▶ [What this task involves] Below are entries; tally how many lines hold the string "structures" and answer with only that figure.

▶ [Given data]
* * * * *
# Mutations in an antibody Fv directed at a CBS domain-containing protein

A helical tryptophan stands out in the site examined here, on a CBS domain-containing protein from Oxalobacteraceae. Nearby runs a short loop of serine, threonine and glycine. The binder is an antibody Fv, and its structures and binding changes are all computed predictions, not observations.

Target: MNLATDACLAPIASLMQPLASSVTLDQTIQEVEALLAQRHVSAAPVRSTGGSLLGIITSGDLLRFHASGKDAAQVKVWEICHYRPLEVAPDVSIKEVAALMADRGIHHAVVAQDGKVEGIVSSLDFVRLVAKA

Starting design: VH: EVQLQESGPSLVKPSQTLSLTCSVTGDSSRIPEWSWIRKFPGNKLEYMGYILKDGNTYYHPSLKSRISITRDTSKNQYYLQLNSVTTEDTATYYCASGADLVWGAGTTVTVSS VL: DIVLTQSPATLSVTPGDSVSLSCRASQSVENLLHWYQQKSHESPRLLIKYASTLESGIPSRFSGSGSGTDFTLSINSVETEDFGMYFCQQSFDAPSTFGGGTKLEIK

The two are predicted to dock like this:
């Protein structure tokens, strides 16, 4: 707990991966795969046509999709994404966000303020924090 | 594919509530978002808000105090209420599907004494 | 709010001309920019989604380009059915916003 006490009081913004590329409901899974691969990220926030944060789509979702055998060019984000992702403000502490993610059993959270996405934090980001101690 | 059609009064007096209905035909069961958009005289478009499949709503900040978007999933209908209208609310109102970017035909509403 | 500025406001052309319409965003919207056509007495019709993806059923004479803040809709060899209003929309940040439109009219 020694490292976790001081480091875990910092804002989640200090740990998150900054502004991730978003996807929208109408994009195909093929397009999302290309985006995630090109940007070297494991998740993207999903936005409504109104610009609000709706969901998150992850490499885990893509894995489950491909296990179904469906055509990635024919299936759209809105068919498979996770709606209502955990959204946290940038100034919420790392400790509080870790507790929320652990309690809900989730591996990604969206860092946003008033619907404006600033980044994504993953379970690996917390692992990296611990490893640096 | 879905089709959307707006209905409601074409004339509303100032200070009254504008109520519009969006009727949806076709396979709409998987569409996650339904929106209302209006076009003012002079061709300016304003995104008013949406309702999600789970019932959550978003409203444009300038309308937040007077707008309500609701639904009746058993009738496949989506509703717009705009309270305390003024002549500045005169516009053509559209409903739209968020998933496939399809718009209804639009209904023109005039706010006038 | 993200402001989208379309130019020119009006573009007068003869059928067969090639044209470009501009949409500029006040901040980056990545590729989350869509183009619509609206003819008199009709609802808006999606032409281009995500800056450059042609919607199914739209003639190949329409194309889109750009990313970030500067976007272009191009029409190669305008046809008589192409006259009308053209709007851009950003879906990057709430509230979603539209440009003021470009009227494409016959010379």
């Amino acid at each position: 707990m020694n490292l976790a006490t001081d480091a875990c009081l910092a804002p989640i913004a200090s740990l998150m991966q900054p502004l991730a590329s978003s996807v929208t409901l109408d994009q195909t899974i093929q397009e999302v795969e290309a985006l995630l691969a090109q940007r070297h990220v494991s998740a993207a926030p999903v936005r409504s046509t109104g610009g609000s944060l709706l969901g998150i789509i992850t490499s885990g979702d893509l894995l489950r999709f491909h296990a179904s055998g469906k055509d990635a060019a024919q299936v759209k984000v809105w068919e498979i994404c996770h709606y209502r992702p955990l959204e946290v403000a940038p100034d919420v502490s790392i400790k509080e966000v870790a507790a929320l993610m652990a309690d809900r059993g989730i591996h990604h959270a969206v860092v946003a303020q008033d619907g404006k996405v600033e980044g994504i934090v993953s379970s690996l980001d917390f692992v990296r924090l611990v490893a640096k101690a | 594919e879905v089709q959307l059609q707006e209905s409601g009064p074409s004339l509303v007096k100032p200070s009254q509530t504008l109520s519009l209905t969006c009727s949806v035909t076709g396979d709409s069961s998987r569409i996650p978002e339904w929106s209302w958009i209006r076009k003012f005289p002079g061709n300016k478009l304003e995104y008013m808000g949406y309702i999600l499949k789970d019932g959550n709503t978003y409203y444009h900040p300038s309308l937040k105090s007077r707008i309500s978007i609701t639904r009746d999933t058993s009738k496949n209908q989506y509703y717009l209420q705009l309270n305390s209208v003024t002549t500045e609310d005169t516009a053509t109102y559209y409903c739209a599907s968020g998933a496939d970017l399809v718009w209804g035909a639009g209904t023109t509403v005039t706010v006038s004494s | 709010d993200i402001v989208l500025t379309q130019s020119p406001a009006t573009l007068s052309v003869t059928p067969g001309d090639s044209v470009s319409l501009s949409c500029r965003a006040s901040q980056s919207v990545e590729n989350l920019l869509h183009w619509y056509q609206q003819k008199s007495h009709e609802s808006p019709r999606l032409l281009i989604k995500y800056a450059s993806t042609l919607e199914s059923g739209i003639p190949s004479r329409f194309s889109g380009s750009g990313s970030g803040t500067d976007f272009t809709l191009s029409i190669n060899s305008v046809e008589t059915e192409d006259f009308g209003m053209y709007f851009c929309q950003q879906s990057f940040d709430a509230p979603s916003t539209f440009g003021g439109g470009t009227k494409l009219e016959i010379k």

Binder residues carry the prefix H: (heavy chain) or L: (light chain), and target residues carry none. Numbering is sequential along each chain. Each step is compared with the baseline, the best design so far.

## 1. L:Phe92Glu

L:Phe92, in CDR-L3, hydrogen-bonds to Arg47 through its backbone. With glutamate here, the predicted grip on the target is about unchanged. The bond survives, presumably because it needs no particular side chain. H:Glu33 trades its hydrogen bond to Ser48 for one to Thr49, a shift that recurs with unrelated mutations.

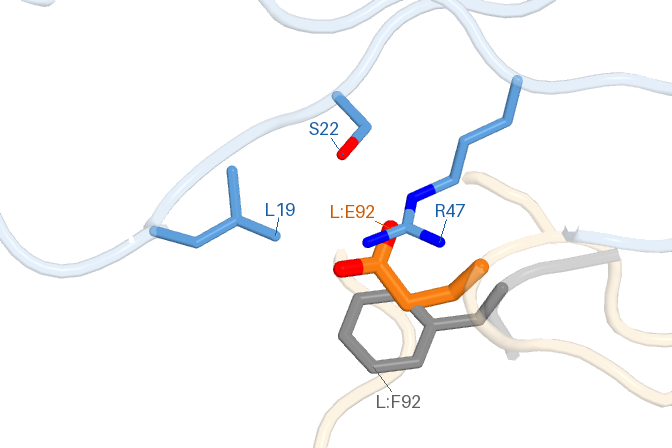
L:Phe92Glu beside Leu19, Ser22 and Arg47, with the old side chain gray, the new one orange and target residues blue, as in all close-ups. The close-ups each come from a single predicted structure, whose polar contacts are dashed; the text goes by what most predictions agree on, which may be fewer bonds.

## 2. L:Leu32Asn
* * * * *
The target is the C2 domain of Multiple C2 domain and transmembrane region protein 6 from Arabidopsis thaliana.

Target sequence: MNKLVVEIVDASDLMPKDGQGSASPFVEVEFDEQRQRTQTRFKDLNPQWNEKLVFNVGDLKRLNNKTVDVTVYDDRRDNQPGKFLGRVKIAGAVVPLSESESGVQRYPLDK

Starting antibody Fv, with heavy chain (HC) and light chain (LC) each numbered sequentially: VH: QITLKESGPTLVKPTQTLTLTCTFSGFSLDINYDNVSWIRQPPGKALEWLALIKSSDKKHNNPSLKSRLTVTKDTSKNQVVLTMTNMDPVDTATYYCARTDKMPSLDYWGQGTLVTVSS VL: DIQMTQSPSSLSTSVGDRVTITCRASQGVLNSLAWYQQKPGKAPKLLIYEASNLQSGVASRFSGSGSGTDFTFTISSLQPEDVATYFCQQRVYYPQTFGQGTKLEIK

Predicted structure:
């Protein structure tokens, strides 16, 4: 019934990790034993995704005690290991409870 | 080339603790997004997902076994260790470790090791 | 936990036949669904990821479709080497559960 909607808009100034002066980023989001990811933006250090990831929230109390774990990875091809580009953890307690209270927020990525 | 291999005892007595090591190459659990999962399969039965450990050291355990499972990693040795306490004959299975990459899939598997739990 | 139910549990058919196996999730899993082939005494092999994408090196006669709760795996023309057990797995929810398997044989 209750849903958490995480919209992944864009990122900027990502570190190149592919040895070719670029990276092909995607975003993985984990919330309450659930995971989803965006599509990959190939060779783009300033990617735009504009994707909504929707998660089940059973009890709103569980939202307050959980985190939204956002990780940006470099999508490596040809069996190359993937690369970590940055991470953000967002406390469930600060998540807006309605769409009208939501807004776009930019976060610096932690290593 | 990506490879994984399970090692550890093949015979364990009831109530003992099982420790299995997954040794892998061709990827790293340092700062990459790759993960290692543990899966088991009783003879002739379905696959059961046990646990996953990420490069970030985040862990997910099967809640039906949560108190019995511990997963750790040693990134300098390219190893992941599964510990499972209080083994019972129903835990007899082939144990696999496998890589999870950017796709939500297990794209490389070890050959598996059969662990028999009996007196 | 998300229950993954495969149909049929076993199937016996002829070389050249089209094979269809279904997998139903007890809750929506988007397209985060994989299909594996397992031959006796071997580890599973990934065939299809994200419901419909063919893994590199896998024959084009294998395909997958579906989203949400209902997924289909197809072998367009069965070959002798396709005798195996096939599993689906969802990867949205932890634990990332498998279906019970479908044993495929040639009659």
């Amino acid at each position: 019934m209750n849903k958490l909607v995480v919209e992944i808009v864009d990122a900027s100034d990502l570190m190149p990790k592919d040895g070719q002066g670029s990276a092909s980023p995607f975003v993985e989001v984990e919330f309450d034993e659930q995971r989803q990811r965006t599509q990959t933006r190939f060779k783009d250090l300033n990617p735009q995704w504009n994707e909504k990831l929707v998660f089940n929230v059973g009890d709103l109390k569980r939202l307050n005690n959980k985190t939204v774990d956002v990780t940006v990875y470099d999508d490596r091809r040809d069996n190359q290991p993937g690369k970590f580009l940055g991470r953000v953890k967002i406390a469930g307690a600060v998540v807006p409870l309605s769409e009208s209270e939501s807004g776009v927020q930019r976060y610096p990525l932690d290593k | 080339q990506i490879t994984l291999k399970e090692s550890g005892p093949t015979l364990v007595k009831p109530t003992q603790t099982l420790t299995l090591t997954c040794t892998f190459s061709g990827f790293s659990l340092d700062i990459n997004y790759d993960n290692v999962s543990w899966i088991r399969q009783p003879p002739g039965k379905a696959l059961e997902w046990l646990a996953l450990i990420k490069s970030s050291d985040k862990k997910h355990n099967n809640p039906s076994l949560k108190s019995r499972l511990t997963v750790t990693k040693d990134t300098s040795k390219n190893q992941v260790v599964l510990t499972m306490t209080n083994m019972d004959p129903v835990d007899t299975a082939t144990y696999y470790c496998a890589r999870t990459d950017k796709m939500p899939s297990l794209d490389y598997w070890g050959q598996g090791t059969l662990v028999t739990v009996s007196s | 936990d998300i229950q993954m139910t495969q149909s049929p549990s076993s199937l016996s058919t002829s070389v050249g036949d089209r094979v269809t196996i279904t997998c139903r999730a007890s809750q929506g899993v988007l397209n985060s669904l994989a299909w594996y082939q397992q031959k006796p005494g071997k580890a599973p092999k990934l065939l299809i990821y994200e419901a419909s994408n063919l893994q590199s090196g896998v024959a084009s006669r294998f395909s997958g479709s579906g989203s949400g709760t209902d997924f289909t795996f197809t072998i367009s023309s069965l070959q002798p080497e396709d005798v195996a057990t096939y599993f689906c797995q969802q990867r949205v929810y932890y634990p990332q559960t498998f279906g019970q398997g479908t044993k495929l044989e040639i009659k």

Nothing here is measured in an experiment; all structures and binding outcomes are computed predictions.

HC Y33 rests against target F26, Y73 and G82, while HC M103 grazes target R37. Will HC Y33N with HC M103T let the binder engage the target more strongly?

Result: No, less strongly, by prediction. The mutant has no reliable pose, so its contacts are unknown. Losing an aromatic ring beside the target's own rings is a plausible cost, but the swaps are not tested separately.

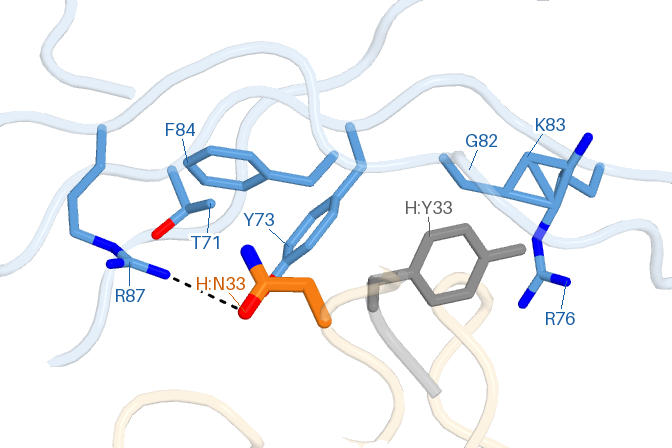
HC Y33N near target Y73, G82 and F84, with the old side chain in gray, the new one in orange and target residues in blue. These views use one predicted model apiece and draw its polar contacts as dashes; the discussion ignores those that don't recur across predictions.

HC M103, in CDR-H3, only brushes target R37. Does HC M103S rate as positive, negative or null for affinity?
* * * * *
▶ [Answer space] 2